Records from a collection:
____

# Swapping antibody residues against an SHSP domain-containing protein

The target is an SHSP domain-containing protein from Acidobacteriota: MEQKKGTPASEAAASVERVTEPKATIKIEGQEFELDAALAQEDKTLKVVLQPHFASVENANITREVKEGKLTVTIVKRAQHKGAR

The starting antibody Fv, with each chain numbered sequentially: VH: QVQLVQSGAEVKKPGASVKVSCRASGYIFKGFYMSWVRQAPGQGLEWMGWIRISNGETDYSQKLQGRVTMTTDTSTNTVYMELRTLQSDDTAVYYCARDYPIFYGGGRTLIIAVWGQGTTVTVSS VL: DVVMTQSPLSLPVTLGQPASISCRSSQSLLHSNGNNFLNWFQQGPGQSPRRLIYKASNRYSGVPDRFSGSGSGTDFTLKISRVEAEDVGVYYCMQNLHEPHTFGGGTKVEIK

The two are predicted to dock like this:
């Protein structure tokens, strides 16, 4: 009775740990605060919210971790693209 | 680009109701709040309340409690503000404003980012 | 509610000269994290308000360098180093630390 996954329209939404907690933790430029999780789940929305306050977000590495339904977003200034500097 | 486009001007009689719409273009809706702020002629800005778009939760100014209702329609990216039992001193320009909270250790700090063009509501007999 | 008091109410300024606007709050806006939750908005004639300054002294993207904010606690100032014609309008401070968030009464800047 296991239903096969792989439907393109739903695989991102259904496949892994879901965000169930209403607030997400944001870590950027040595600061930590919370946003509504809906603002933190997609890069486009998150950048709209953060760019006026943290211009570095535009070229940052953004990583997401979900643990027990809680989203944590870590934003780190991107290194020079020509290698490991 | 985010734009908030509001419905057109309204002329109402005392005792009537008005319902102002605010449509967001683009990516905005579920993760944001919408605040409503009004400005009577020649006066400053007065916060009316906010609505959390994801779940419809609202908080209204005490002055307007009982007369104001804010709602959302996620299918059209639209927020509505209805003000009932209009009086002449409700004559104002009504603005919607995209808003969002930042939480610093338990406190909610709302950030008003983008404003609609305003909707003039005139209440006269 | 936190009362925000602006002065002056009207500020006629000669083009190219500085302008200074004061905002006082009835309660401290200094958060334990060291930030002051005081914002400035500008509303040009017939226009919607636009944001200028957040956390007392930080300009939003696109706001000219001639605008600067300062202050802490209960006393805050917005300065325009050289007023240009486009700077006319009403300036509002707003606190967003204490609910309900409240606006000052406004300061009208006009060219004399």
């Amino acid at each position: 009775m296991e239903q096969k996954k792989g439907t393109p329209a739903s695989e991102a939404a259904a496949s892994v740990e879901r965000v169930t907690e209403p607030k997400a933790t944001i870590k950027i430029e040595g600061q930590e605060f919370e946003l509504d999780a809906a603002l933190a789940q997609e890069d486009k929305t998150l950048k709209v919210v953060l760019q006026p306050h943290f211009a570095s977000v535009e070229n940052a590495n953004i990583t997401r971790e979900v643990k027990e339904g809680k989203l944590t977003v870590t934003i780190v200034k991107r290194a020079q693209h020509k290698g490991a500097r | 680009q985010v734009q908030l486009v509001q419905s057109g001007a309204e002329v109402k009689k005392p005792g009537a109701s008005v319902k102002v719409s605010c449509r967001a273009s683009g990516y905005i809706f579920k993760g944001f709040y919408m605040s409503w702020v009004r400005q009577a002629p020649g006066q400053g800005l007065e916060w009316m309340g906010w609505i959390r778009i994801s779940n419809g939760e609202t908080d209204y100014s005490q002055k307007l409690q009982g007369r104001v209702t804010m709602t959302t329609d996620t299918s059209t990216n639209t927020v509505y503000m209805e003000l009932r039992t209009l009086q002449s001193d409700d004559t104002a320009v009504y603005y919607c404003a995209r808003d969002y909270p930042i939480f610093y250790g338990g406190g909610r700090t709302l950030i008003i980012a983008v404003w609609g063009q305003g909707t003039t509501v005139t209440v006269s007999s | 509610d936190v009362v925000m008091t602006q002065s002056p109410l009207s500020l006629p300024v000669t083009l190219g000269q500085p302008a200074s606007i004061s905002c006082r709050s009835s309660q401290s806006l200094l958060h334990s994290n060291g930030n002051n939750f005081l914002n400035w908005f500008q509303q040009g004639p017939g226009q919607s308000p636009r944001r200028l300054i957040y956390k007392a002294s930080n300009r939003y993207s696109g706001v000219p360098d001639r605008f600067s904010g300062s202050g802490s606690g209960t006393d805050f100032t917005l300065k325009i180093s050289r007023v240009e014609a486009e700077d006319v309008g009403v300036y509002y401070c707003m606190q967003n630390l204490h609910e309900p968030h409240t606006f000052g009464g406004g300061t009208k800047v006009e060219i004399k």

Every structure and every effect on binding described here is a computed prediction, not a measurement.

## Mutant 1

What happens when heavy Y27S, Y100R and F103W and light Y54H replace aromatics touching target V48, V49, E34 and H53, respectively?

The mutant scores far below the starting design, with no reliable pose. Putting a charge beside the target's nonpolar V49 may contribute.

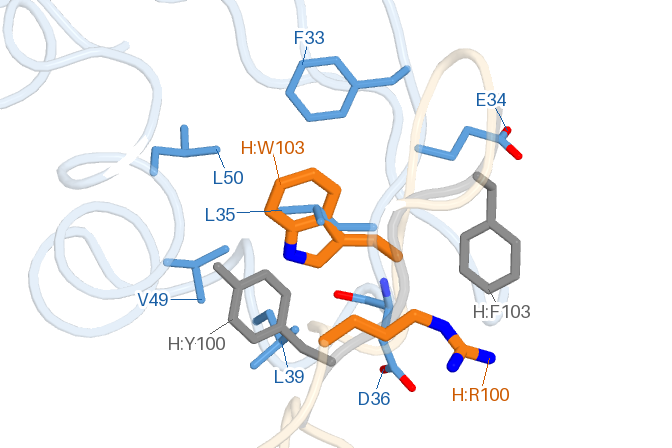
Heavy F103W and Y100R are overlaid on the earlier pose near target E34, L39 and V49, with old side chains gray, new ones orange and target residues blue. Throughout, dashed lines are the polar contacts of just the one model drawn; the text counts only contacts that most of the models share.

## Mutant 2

____

_What to do_
Would you give the entries above again verbatim, omitting the images they contain?

_Written solution_
# Swapping antibody residues against an SHSP domain-containing protein

The target is an SHSP domain-containing protein from Acidobacteriota: MEQKKGTPASEAAASVERVTEPKATIKIEGQEFELDAALAQEDKTLKVVLQPHFASVENANITREVKEGKLTVTIVKRAQHKGAR

The starting antibody Fv, with each chain numbered sequentially: VH: QVQLVQSGAEVKKPGASVKVSCRASGYIFKGFYMSWVRQAPGQGLEWMGWIRISNGETDYSQKLQGRVTMTTDTSTNTVYMELRTLQSDDTAVYYCARDYPIFYGGGRTLIIAVWGQGTTVTVSS VL: DVVMTQSPLSLPVTLGQPASISCRSSQSLLHSNGNNFLNWFQQGPGQSPRRLIYKASNRYSGVPDRFSGSGSGTDFTLKISRVEAEDVGVYYCMQNLHEPHTFGGGTKVEIK

The two are predicted to dock like this:
């Protein structure tokens, strides 16, 4: 009775740990605060919210971790693209 | 680009109701709040309340409690503000404003980012 | 509610000269994290308000360098180093630390 996954329209939404907690933790430029999780789940929305306050977000590495339904977003200034500097 | 486009001007009689719409273009809706702020002629800005778009939760100014209702329609990216039992001193320009909270250790700090063009509501007999 | 008091109410300024606007709050806006939750908005004639300054002294993207904010606690100032014609309008401070968030009464800047 296991239903096969792989439907393109739903695989991102259904496949892994879901965000169930209403607030997400944001870590950027040595600061930590919370946003509504809906603002933190997609890069486009998150950048709209953060760019006026943290211009570095535009070229940052953004990583997401979900643990027990809680989203944590870590934003780190991107290194020079020509290698490991 | 985010734009908030509001419905057109309204002329109402005392005792009537008005319902102002605010449509967001683009990516905005579920993760944001919408605040409503009004400005009577020649006066400053007065916060009316906010609505959390994801779940419809609202908080209204005490002055307007009982007369104001804010709602959302996620299918059209639209927020509505209805003000009932209009009086002449409700004559104002009504603005919607995209808003969002930042939480610093338990406190909610709302950030008003983008404003609609305003909707003039005139209440006269 | 936190009362925000602006002065002056009207500020006629000669083009190219500085302008200074004061905002006082009835309660401290200094958060334990060291930030002051005081914002400035500008509303040009017939226009919607636009944001200028957040956390007392930080300009939003696109706001000219001639605008600067300062202050802490209960006393805050917005300065325009050289007023240009486009700077006319009403300036509002707003606190967003204490609910309900409240606006000052406004300061009208006009060219004399």
């Amino acid at each position: 009775m296991e239903q096969k996954k792989g439907t393109p329209a739903s695989e991102a939404a259904a496949s892994v740990e879901r965000v169930t907690e209403p607030k997400a933790t944001i870590k950027i430029e040595g600061q930590e605060f919370e946003l509504d999780a809906a603002l933190a789940q997609e890069d486009k929305t998150l950048k709209v919210v953060l760019q006026p306050h943290f211009a570095s977000v535009e070229n940052a590495n953004i990583t997401r971790e979900v643990k027990e339904g809680k989203l944590t977003v870590t934003i780190v200034k991107r290194a020079q693209h020509k290698g490991a500097r | 680009q985010v734009q908030l486009v509001q419905s057109g001007a309204e002329v109402k009689k005392p005792g009537a109701s008005v319902k102002v719409s605010c449509r967001a273009s683009g990516y905005i809706f579920k993760g944001f709040y919408m605040s409503w702020v009004r400005q009577a002629p020649g006066q400053g800005l007065e916060w009316m309340g906010w609505i959390r778009i994801s779940n419809g939760e609202t908080d209204y100014s005490q002055k307007l409690q009982g007369r104001v209702t804010m709602t959302t329609d996620t299918s059209t990216n639209t927020v509505y503000m209805e003000l009932r039992t209009l009086q002449s001193d409700d004559t104002a320009v009504y603005y919607c404003a995209r808003d969002y909270p930042i939480f610093y250790g338990g406190g909610r700090t709302l950030i008003i980012a983008v404003w609609g063009q305003g909707t003039t509501v005139t209440v006269s007999s | 509610d936190v009362v925000m008091t602006q002065s002056p109410l009207s500020l006629p300024v000669t083009l190219g000269q500085p302008a200074s606007i004061s905002c006082r709050s009835s309660q401290s806006l200094l958060h334990s994290n060291g930030n002051n939750f005081l914002n400035w908005f500008q509303q040009g004639p017939g226009q919607s308000p636009r944001r200028l300054i957040y956390k007392a002294s930080n300009r939003y993207s696109g706001v000219p360098d001639r605008f600067s904010g300062s202050g802490s606690g209960t006393d805050f100032t917005l300065k325009i180093s050289r007023v240009e014609a486009e700077d006319v309008g009403v300036y509002y401070c707003m606190q967003n630390l204490h609910e309900p968030h409240t606006f000052g009464g406004g300061t009208k800047v006009e060219i004399k």

Every structure and every effect on binding described here is a computed prediction, not a measurement.

## Mutant 1

What happens when heavy Y27S, Y100R and F103W and light Y54H replace aromatics touching target V48, V49, E34 and H53, respectively?

The mutant scores far below the starting design, with no reliable pose. Putting a charge beside the target's nonpolar V49 may contribute.

Heavy F103W and Y100R are overlaid on the earlier pose near target E34, L39 and V49, with old side chains gray, new ones orange and target residues blue. Throughout, dashed lines are the polar contacts of just the one model drawn; the text counts only contacts that most of the models share.

## Mutant 2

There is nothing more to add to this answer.